Wer Kommentare sucht, findet sie eher in den oft schmerzhaften Tanz-Miniaturen vom Quartett um Weh Hui – geschunden und voran getrieben zugleich dreht und wendet sich der Körper in diesem kollektiven Erinnern. Und gegen Ende gelangen dann auch die stolzen Zeitzeugen, deren Leben ja oft erst wichtig wurde durch das Stück, zu Forderungen an die eigenen Rolle, kulturell und politisch, im staatskapitalistisch gewendeten China von heute – und sie entscheiden, etwa in regierungsunabhängigen, gar kritischen Organisationen aktiv zu werden.

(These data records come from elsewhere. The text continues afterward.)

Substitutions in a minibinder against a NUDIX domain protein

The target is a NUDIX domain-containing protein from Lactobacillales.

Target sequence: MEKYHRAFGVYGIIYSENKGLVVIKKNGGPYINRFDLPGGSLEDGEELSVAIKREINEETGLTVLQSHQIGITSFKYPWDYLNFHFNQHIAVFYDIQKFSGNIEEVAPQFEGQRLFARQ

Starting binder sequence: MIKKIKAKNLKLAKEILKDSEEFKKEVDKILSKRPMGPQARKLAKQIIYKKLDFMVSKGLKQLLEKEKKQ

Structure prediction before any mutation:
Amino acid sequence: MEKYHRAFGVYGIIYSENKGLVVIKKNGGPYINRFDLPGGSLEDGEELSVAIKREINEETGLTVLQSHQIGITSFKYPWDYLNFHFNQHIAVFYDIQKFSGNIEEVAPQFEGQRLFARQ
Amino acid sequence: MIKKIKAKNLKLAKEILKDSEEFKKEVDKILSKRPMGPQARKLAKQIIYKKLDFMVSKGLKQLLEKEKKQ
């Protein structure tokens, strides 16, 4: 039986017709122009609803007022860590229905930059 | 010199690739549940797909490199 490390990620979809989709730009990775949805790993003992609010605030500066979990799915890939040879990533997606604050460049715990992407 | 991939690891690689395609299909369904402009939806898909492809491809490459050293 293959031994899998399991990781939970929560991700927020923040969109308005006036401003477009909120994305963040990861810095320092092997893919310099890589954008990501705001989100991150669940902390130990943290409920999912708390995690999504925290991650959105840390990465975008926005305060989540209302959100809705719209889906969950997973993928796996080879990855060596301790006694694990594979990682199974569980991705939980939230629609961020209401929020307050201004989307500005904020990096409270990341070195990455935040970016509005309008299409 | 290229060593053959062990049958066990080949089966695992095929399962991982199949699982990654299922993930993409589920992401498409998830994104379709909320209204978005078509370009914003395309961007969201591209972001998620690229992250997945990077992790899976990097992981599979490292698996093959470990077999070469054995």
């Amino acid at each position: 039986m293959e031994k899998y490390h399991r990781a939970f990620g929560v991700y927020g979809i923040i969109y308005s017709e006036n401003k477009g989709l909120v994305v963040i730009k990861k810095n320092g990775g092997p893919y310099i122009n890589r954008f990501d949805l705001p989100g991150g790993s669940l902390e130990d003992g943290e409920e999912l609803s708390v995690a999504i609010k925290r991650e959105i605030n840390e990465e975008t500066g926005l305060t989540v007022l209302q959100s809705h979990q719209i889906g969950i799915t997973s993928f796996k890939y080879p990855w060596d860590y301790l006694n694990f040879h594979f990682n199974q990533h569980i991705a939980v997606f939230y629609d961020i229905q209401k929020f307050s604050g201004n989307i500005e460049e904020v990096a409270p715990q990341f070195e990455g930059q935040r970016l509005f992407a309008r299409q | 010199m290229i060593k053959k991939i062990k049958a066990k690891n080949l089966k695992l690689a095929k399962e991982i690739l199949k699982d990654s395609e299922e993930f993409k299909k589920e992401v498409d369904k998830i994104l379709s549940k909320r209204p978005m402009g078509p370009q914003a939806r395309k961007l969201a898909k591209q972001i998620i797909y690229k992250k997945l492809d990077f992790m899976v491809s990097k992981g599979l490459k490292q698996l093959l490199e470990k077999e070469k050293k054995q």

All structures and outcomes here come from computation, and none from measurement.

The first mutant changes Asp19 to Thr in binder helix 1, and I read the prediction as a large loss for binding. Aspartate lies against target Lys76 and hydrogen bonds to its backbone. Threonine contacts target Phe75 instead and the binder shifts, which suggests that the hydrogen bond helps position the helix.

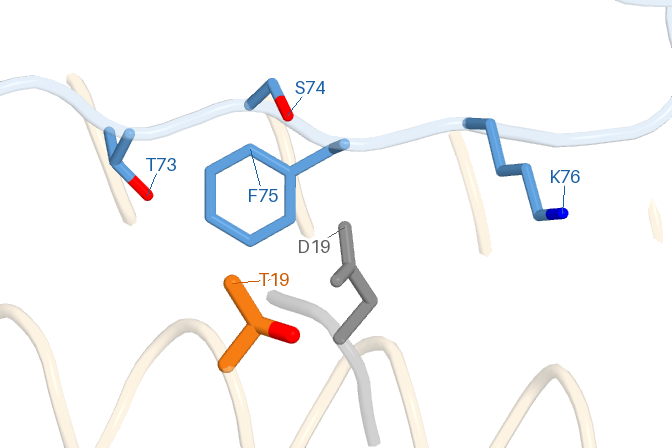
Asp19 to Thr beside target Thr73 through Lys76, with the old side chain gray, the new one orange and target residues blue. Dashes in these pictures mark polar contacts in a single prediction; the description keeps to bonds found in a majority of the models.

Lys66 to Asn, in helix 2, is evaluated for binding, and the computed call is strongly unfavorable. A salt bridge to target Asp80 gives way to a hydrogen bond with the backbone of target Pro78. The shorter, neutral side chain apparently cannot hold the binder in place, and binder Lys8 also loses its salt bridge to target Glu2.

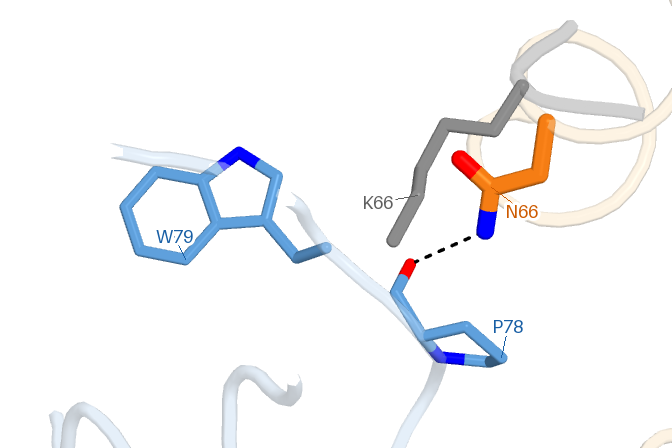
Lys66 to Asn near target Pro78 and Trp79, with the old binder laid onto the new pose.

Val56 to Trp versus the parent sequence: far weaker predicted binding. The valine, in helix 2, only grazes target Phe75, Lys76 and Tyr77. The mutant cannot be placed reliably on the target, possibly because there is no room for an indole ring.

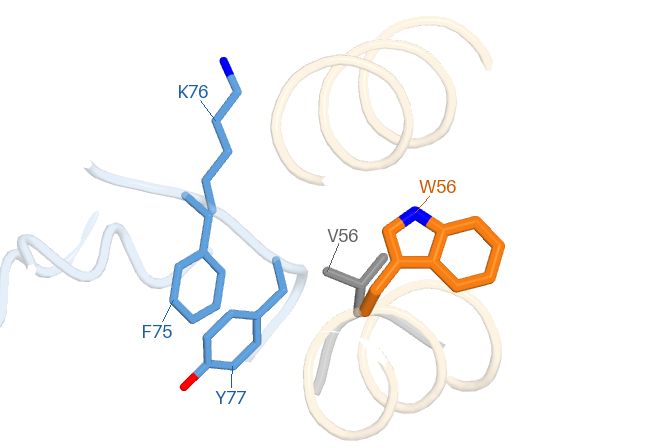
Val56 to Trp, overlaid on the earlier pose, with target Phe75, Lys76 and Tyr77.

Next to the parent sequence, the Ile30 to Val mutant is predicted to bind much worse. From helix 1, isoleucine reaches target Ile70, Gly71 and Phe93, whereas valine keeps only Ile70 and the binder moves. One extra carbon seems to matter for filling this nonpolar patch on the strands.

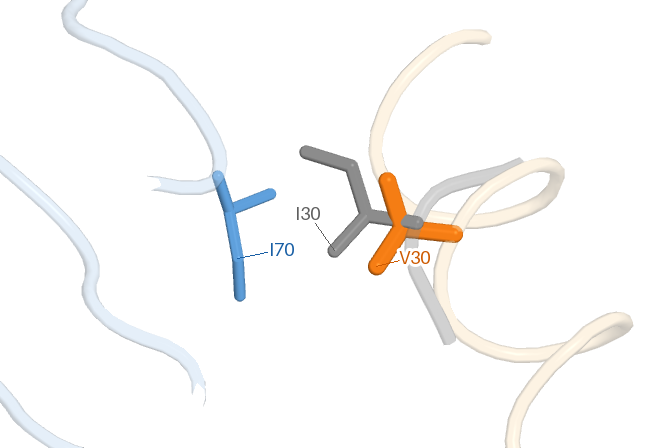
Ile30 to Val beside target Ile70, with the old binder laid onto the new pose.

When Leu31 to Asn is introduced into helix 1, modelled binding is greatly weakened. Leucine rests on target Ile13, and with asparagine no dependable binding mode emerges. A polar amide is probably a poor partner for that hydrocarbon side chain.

Wirklichkeit des Erinnerns hat Kraft genug
Aber "Red" ist kein Stück Widerstand; Wen Hui beschwört den Schritt davor: die Beschäftigung mit der eigenen historisch-kulturellen Rolle eben. Und das "Living Dance Studio" will eigentlich auch kein Profi-Theater sein, sondern setzt programmatisch (und auch an diesem Abend) auf die Kraft des authentischen Dokuments. Poesie ist weniger wichtig – die Wirklichkeit des Erinnerns hat für Wen Hui Kraft genug. Den aktuell grassierenden "Bürgerbühnen" in deutschen Theatern ist diese chinesische Bewegung der Moderne sehr nahe.
Der Abend in Jena (wo das "Kunstfest" aus der Nachbarstadt Weimar jetzt wieder gastiert nach langer Pause) ist unbedingt anstrengend; ein paar zusätzlicher Augen wäre nötig, um die Bewegung des Quartetts, die Video-Gespräche und deren meist am oberen Rand flimmernde Übertitelung zugleich angemessen wahrnehmen zu können. Und wirklich viel über das Ensemble, die Choreographin und das Material ist davor oder danach im opulenten Buch über "Zeitgenössisches Theater in China" nachzulesen, das der Berliner Alexander-Verlag gerade heraus brachte (s. auch DLR Kultur "Rang I" vom 5.8.2017). Beim Blick auf das China von heute, vermittelt vom "Kunstfest", lernen wir immer noch dazu. Und dieses Lernen hat noch lange kein Ende.